##### Provided information #####

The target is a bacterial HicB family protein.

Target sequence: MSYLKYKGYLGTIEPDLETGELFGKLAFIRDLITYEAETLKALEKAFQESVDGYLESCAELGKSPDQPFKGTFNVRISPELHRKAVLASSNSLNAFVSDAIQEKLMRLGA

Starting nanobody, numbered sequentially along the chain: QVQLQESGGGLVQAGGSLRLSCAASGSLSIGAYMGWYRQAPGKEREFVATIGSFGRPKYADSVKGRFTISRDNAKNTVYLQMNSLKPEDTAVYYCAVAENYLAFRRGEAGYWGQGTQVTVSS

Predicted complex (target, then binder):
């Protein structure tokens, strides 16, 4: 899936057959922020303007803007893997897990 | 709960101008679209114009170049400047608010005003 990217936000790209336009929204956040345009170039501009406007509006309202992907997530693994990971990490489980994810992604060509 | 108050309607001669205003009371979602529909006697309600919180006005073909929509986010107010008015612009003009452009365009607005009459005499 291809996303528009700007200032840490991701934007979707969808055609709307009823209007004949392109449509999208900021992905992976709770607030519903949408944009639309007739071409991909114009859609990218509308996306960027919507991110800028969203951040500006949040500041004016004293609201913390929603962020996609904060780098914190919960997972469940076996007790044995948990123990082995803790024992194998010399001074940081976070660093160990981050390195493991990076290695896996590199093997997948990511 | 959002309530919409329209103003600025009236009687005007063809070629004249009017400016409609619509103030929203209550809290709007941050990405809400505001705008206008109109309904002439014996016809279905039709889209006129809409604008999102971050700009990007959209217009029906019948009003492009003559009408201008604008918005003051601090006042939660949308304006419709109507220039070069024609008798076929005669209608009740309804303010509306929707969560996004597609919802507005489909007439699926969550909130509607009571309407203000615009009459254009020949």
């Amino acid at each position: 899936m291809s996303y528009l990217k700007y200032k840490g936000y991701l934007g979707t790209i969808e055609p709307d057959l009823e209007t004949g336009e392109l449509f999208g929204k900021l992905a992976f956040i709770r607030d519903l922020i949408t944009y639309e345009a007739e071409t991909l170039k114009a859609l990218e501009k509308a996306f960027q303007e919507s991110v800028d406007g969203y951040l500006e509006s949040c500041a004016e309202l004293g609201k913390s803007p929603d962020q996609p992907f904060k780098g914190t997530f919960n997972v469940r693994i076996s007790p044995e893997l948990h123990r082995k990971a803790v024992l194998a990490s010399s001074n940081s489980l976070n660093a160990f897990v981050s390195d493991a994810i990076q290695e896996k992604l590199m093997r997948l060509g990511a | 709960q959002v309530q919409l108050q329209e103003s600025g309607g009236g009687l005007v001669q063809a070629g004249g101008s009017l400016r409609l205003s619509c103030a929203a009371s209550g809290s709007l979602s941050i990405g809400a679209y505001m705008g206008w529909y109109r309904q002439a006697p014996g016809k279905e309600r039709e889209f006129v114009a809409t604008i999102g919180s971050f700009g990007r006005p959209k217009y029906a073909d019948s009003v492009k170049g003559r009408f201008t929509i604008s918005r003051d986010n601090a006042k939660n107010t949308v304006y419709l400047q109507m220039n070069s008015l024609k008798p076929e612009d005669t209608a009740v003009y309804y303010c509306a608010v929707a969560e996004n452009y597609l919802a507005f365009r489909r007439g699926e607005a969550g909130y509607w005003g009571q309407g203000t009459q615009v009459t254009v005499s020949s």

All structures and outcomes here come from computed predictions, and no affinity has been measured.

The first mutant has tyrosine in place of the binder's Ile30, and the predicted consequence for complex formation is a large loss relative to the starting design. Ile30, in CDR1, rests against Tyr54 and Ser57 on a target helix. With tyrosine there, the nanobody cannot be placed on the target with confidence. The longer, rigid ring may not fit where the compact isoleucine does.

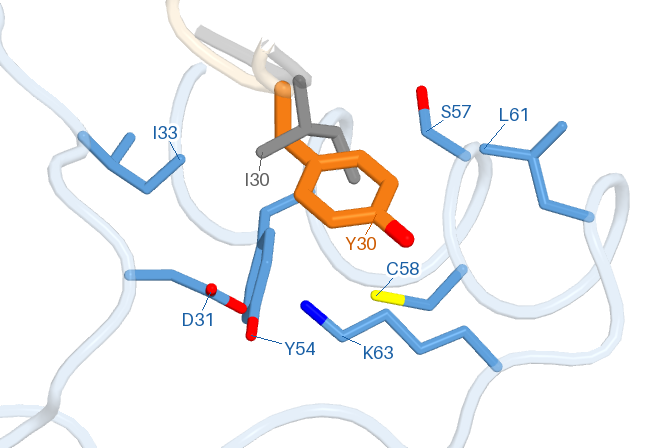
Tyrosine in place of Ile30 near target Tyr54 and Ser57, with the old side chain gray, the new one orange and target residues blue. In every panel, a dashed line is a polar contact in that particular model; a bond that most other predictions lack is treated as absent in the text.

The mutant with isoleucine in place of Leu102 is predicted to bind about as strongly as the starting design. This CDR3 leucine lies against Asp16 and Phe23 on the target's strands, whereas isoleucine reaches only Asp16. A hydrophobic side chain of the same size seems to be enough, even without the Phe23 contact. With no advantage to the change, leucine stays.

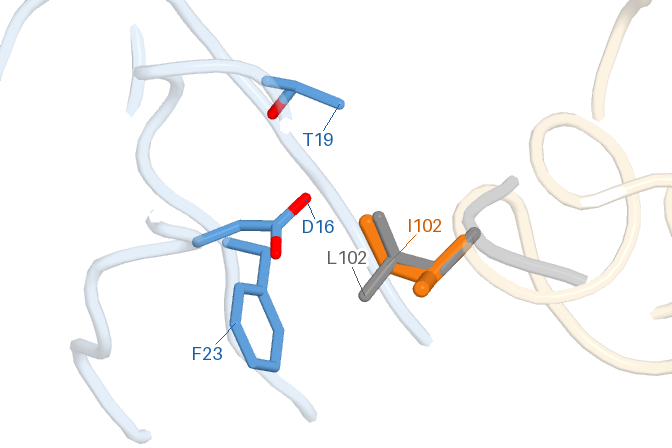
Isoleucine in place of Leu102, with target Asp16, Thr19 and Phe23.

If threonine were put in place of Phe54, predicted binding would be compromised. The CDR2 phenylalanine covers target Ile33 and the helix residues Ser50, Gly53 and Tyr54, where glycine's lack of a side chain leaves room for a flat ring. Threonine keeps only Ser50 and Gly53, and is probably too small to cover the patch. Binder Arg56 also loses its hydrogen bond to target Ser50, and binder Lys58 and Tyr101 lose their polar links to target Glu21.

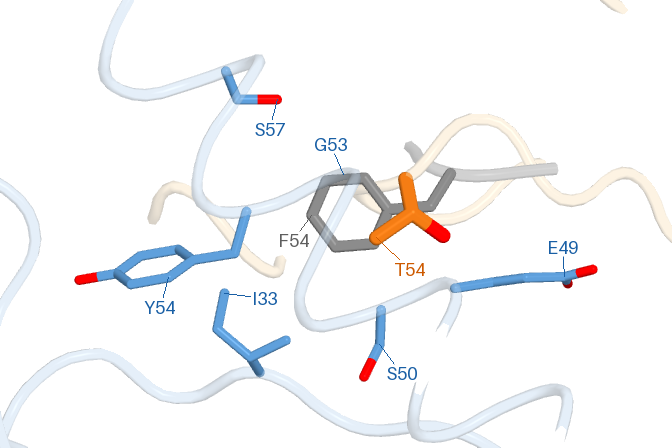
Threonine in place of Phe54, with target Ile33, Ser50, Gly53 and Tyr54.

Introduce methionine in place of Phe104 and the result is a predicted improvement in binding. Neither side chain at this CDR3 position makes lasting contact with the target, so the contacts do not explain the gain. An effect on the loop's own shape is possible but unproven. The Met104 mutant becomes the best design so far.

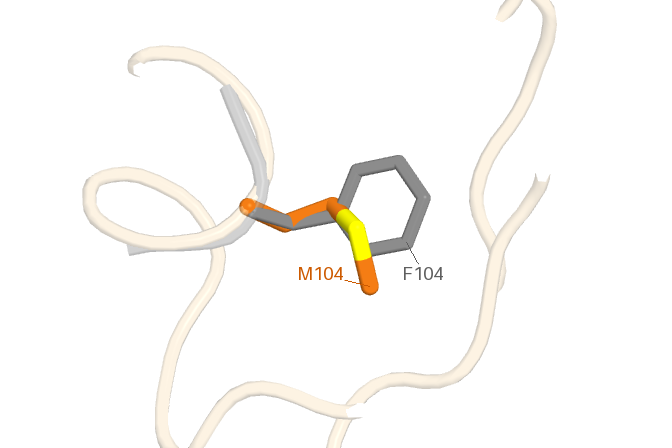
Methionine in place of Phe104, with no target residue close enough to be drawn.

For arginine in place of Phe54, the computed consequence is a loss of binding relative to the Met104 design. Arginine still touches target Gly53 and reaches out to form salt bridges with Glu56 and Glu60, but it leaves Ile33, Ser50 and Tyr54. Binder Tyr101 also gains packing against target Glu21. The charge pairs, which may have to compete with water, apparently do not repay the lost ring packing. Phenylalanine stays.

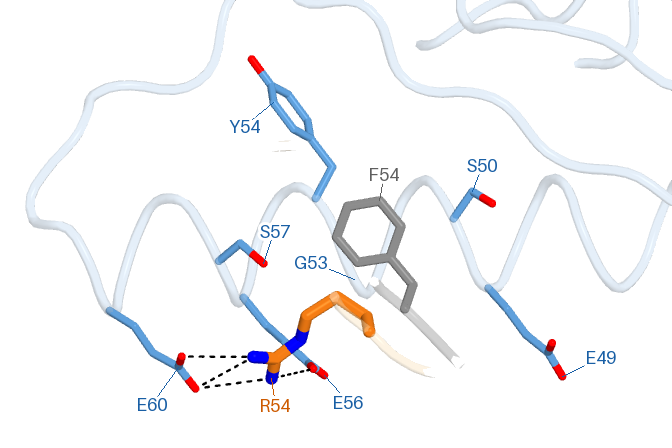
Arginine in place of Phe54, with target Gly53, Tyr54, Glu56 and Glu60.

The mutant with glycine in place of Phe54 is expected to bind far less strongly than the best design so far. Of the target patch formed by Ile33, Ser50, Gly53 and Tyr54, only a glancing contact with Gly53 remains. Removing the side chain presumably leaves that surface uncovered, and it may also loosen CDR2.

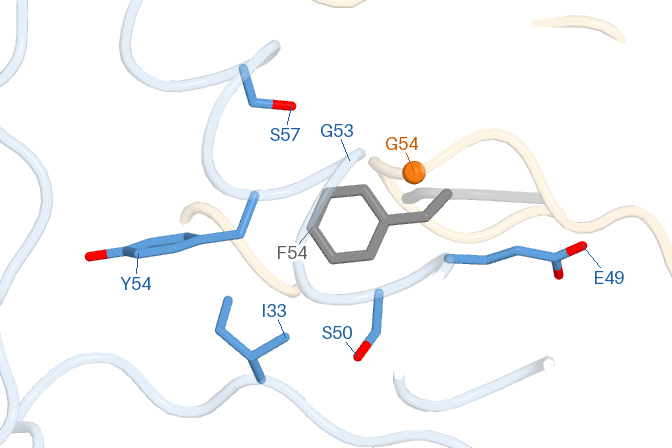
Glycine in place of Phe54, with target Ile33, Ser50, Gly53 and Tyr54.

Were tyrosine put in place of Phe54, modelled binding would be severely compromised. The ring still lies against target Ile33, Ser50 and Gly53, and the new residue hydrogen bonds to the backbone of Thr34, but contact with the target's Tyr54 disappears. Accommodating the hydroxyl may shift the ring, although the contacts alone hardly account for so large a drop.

#####

Directions for this task ▸
The records above must be printed exactly; the pictures stay out.

Answer space ▸
The target is a bacterial HicB family protein.

Target sequence: MSYLKYKGYLGTIEPDLETGELFGKLAFIRDLITYEAETLKALEKAFQESVDGYLESCAELGKSPDQPFKGTFNVRISPELHRKAVLASSNSLNAFVSDAIQEKLMRLGA

Starting nanobody, numbered sequentially along the chain: QVQLQESGGGLVQAGGSLRLSCAASGSLSIGAYMGWYRQAPGKEREFVATIGSFGRPKYADSVKGRFTISRDNAKNTVYLQMNSLKPEDTAVYYCAVAENYLAFRRGEAGYWGQGTQVTVSS

Predicted complex (target, then binder):
């Protein structure tokens, strides 16, 4: 899936057959922020303007803007893997897990 | 709960101008679209114009170049400047608010005003 990217936000790209336009929204956040345009170039501009406007509006309202992907997530693994990971990490489980994810992604060509 | 108050309607001669205003009371979602529909006697309600919180006005073909929509986010107010008015612009003009452009365009607005009459005499 291809996303528009700007200032840490991701934007979707969808055609709307009823209007004949392109449509999208900021992905992976709770607030519903949408944009639309007739071409991909114009859609990218509308996306960027919507991110800028969203951040500006949040500041004016004293609201913390929603962020996609904060780098914190919960997972469940076996007790044995948990123990082995803790024992194998010399001074940081976070660093160990981050390195493991990076290695896996590199093997997948990511 | 959002309530919409329209103003600025009236009687005007063809070629004249009017400016409609619509103030929203209550809290709007941050990405809400505001705008206008109109309904002439014996016809279905039709889209006129809409604008999102971050700009990007959209217009029906019948009003492009003559009408201008604008918005003051601090006042939660949308304006419709109507220039070069024609008798076929005669209608009740309804303010509306929707969560996004597609919802507005489909007439699926969550909130509607009571309407203000615009009459254009020949």
């Amino acid at each position: 899936m291809s996303y528009l990217k700007y200032k840490g936000y991701l934007g979707t790209i969808e055609p709307d057959l009823e209007t004949g336009e392109l449509f999208g929204k900021l992905a992976f956040i709770r607030d519903l922020i949408t944009y639309e345009a007739e071409t991909l170039k114009a859609l990218e501009k509308a996306f960027q303007e919507s991110v800028d406007g969203y951040l500006e509006s949040c500041a004016e309202l004293g609201k913390s803007p929603d962020q996609p992907f904060k780098g914190t997530f919960n997972v469940r693994i076996s007790p044995e893997l948990h123990r082995k990971a803790v024992l194998a990490s010399s001074n940081s489980l976070n660093a160990f897990v981050s390195d493991a994810i990076q290695e896996k992604l590199m093997r997948l060509g990511a | 709960q959002v309530q919409l108050q329209e103003s600025g309607g009236g009687l005007v001669q063809a070629g004249g101008s009017l400016r409609l205003s619509c103030a929203a009371s209550g809290s709007l979602s941050i990405g809400a679209y505001m705008g206008w529909y109109r309904q002439a006697p014996g016809k279905e309600r039709e889209f006129v114009a809409t604008i999102g919180s971050f700009g990007r006005p959209k217009y029906a073909d019948s009003v492009k170049g003559r009408f201008t929509i604008s918005r003051d986010n601090a006042k939660n107010t949308v304006y419709l400047q109507m220039n070069s008015l024609k008798p076929e612009d005669t209608a009740v003009y309804y303010c509306a608010v929707a969560e996004n452009y597609l919802a507005f365009r489909r007439g699926e607005a969550g909130y509607w005003g009571q309407g203000t009459q615009v009459t254009v005499s020949s």

All structures and outcomes here come from computed predictions, and no affinity has been measured.

The first mutant has tyrosine in place of the binder's Ile30, and the predicted consequence for complex formation is a large loss relative to the starting design. Ile30, in CDR1, rests against Tyr54 and Ser57 on a target helix. With tyrosine there, the nanobody cannot be placed on the target with confidence. The longer, rigid ring may not fit where the compact isoleucine does.

Tyrosine in place of Ile30 near target Tyr54 and Ser57, with the old side chain gray, the new one orange and target residues blue. In every panel, a dashed line is a polar contact in that particular model; a bond that most other predictions lack is treated as absent in the text.

The mutant with isoleucine in place of Leu102 is predicted to bind about as strongly as the starting design. This CDR3 leucine lies against Asp16 and Phe23 on the target's strands, whereas isoleucine reaches only Asp16. A hydrophobic side chain of the same size seems to be enough, even without the Phe23 contact. With no advantage to the change, leucine stays.

Isoleucine in place of Leu102, with target Asp16, Thr19 and Phe23.

If threonine were put in place of Phe54, predicted binding would be compromised. The CDR2 phenylalanine covers target Ile33 and the helix residues Ser50, Gly53 and Tyr54, where glycine's lack of a side chain leaves room for a flat ring. Threonine keeps only Ser50 and Gly53, and is probably too small to cover the patch. Binder Arg56 also loses its hydrogen bond to target Ser50, and binder Lys58 and Tyr101 lose their polar links to target Glu21.

Threonine in place of Phe54, with target Ile33, Ser50, Gly53 and Tyr54.

Introduce methionine in place of Phe104 and the result is a predicted improvement in binding. Neither side chain at this CDR3 position makes lasting contact with the target, so the contacts do not explain the gain. An effect on the loop's own shape is possible but unproven. The Met104 mutant becomes the best design so far.

Methionine in place of Phe104, with no target residue close enough to be drawn.

For arginine in place of Phe54, the computed consequence is a loss of binding relative to the Met104 design. Arginine still touches target Gly53 and reaches out to form salt bridges with Glu56 and Glu60, but it leaves Ile33, Ser50 and Tyr54. Binder Tyr101 also gains packing against target Glu21. The charge pairs, which may have to compete with water, apparently do not repay the lost ring packing. Phenylalanine stays.

Arginine in place of Phe54, with target Gly53, Tyr54, Glu56 and Glu60.

The mutant with glycine in place of Phe54 is expected to bind far less strongly than the best design so far. Of the target patch formed by Ile33, Ser50, Gly53 and Tyr54, only a glancing contact with Gly53 remains. Removing the side chain presumably leaves that surface uncovered, and it may also loosen CDR2.

Glycine in place of Phe54, with target Ile33, Ser50, Gly53 and Tyr54.

Were tyrosine put in place of Phe54, modelled binding would be severely compromised. The ring still lies against target Ile33, Ser50 and Gly53, and the new residue hydrogen bonds to the backbone of Thr34, but contact with the target's Tyr54 disappears. Accommodating the hydroxyl may shift the ring, although the contacts alone hardly account for so large a drop.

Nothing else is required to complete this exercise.